“What Accommodations?”

This question drives me absolutely crazy. I’ve been on a soapbox about accommodations lately. Let me tell you why – EVERY TEACHER who works with your students should know their accommodations. No one should ever have to ask what accommodation students have.

Let’s talk allllll about accommodations.

Changing the How, Not the What.

Before we get started, let’s review what an accommodation is and what it is not. An accommodation is a change that promotes equity by removing barriers that prevent students with disabilities from learning, demonstrating their knowledge or accessing the same things general education students do/have/get. It’s a work-around the disability. It does not change what the student is learning. It does not change the expectations of learning.

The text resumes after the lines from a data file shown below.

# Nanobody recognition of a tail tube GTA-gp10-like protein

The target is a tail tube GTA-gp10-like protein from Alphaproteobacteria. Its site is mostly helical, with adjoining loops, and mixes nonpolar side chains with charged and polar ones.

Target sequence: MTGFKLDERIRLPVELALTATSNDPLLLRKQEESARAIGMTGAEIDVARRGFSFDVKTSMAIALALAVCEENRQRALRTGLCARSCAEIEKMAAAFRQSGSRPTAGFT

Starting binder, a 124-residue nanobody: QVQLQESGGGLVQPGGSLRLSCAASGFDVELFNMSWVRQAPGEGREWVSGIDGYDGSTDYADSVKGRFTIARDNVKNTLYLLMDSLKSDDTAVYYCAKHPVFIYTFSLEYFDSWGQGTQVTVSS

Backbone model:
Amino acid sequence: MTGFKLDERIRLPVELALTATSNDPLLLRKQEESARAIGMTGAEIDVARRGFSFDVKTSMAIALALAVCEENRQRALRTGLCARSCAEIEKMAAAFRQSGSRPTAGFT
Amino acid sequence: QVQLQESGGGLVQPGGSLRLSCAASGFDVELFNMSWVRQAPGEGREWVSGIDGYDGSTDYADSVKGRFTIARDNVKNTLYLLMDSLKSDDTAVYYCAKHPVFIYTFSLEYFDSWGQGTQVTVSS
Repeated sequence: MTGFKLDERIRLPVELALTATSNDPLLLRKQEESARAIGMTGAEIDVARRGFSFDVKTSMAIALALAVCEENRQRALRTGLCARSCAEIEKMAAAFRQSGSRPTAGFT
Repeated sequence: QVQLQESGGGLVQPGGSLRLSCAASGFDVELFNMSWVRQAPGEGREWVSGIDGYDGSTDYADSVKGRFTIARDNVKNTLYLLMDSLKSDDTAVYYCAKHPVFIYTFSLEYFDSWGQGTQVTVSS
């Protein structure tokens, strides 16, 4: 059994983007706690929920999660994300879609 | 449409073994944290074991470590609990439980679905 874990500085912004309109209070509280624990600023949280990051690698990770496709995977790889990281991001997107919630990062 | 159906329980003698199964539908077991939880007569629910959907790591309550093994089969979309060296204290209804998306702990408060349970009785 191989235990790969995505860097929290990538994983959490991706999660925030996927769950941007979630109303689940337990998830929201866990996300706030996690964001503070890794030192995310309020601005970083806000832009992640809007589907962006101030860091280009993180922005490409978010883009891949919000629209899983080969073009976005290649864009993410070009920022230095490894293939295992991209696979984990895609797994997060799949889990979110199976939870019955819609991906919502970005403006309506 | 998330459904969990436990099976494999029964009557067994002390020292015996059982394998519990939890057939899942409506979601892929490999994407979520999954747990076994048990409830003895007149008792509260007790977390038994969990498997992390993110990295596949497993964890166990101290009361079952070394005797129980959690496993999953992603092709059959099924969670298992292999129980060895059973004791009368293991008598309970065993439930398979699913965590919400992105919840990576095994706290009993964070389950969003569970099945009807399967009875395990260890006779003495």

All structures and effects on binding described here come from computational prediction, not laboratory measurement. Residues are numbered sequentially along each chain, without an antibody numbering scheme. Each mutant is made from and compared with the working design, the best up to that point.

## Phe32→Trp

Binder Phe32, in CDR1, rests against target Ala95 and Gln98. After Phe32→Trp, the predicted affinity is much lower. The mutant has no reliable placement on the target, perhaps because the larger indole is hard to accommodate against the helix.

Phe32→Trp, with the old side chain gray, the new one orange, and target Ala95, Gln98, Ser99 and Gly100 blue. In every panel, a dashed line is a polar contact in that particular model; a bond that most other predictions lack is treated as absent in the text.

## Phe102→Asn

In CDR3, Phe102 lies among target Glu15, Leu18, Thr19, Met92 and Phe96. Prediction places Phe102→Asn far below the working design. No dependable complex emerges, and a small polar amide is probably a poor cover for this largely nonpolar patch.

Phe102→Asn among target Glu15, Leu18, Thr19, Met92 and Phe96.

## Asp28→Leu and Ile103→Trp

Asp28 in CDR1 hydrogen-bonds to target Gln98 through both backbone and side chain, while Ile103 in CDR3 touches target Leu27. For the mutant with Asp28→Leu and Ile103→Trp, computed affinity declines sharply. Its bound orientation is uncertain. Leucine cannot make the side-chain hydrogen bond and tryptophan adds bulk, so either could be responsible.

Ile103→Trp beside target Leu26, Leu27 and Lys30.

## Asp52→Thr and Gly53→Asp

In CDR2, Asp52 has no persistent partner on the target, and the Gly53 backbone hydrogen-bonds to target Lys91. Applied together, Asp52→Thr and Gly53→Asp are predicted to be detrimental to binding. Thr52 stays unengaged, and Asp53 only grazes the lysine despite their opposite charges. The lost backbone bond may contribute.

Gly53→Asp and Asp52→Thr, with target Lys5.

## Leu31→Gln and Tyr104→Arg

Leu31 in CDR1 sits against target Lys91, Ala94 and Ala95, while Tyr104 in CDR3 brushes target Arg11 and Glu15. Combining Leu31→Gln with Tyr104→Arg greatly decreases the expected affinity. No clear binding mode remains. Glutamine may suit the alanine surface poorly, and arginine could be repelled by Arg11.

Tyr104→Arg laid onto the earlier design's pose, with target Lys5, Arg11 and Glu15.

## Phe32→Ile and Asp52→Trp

It does not change or reduce the requirements of the task. To sum it up, accommodations don’t change the what, they change the how.

Types of Accommodations to Consider

There are thousands of accommodations for students with disabilities. Some are for general instruction and some are for specific times such as assessments. Most accommodations, no matter what they are for, break down to a few categories:

  • accommodations to setting
  • accommodations for time
  • accommodations for response
  • accommodations for presentation

Each of these accommodations help students in different ways.

Accommodations, if chosen correctly, help students better access general education.

They shouldn’t be ignored, either. Accommodations are part of providing a Free Appropriate Public Education (FAPE) and are one of the most important parts of a child’s IEP.

There is No One-Size-Fits-All

Accommodations are supposed to be personalized, just like the IEP. They can be anything from providing visuals to using a pencil grip. There is no one-size-fits-all when it comes to accommodations. Accommodations should be decided by the IEP TEAM. Not just one teacher. Not just one parent. Not just one related service provider. The TEAM. When the IEP team looks over what accommodations should be included in an IEP, here are some things to consider:

  • What accommodations will increase independence for the student
  • What accommodations will increase student learning
  • What accommodations provide the student better access to the general education classroom and curriculum?

Some accommodations work for some, while for causing difficulty for others. For example a timer can keep some students on task while causing anxiety for others. Wiggle seats can increase focus for some students while causing a distraction for others. The right accommodations are found with trial and error.

 

The Problem With Accommodation Lists

Many teachers refer to an accommodation list. There are hundreds online. I have a love/hate relationships with accommodation lists. I’m all for looking them over for new ideas, but whatever you do PLEASE do not get stuck only using what the accommodation list gives you. Accommodations aren’t something that should be chosen on a whim. Rather, they should be personalized and carefully chosen, benefiting the specific student you are writing them for.

The Forgotten Pieces to Accommodations

Two things are inevitably forgotten when it comes to accommodations. 1. Sharing with teachers who share your student (I’m talking music, art, PE, guided reading, etc!)  2. Tracking accommodations to make sure they are working. Let’s look at both of those.

First, ‘your’ students are not just ‘your’ students. They belong to the school and have a variety of teachers who are important for that child’s education. Every teacher that has a student of yours in class should have a copy of their accommodations.

If you are rolling your eyes telling me that’s a waste of time and no one follows the accommodations you give, try changing your approach. Most teachers who do share accommodations do so at the beginning of the year when teachers are knee-deep in paperwork. They often share the accommodations by slipping a piece of paper in a mailbox and never check in with that teacher again. Time goes on and things get rough for the student. When asked about the accommodations the teacher says “what accommodations?” UGH! I hear you. I’ve been there. We get frustrated because we shared the accommodations but they weren’t followed. Time to change the plan! You see, we set a precedent for others we work with about what is important by what we focus on. By dropping off accommodations and never checking in again, we aren’t showing other teachers how important accommodations are. Try this instead: Within the first few weeks of school share those accommodations, then put a reminder on your calendar to follow up at least once a quarter. You can obviously do more if you need, but you at least have 4 quick points to check in to see if the teacher has questions about accommodations, consult about how the student is doing, and see if other accommodations are needed.

 

Secondly, you should be tracking what accommodations are successful for the students and which ones are not working. I know, I know. You probably hate me for telling you to take more data. But I’m telling you, once you have the right accommodations in place, your students will be more independent and functional in every area of school. Having the right accommodations reduces the likelihood of you getting a phone call saying your student is struggling. Win-win, right? So take some time and gather some data on what is working and what isn’t with accommodations. It doesn’t have to be fancy, it doesn’t have to be cute, but hard data changes the conversation from opinion to facts. When talking about student success and areas needing improvement, you want facts. Schedule some observation time where you can see the accommodations in action and see what’s working and what isn’t. The chart I use is below.

Accommodations can make or break a student’s success at school (and in the real world! Accommodations aren’t just for school!). Taking time to work as a team to determine the right accommodations, share them, help implement them, and evaluate if they are working is well worth your time as an educator.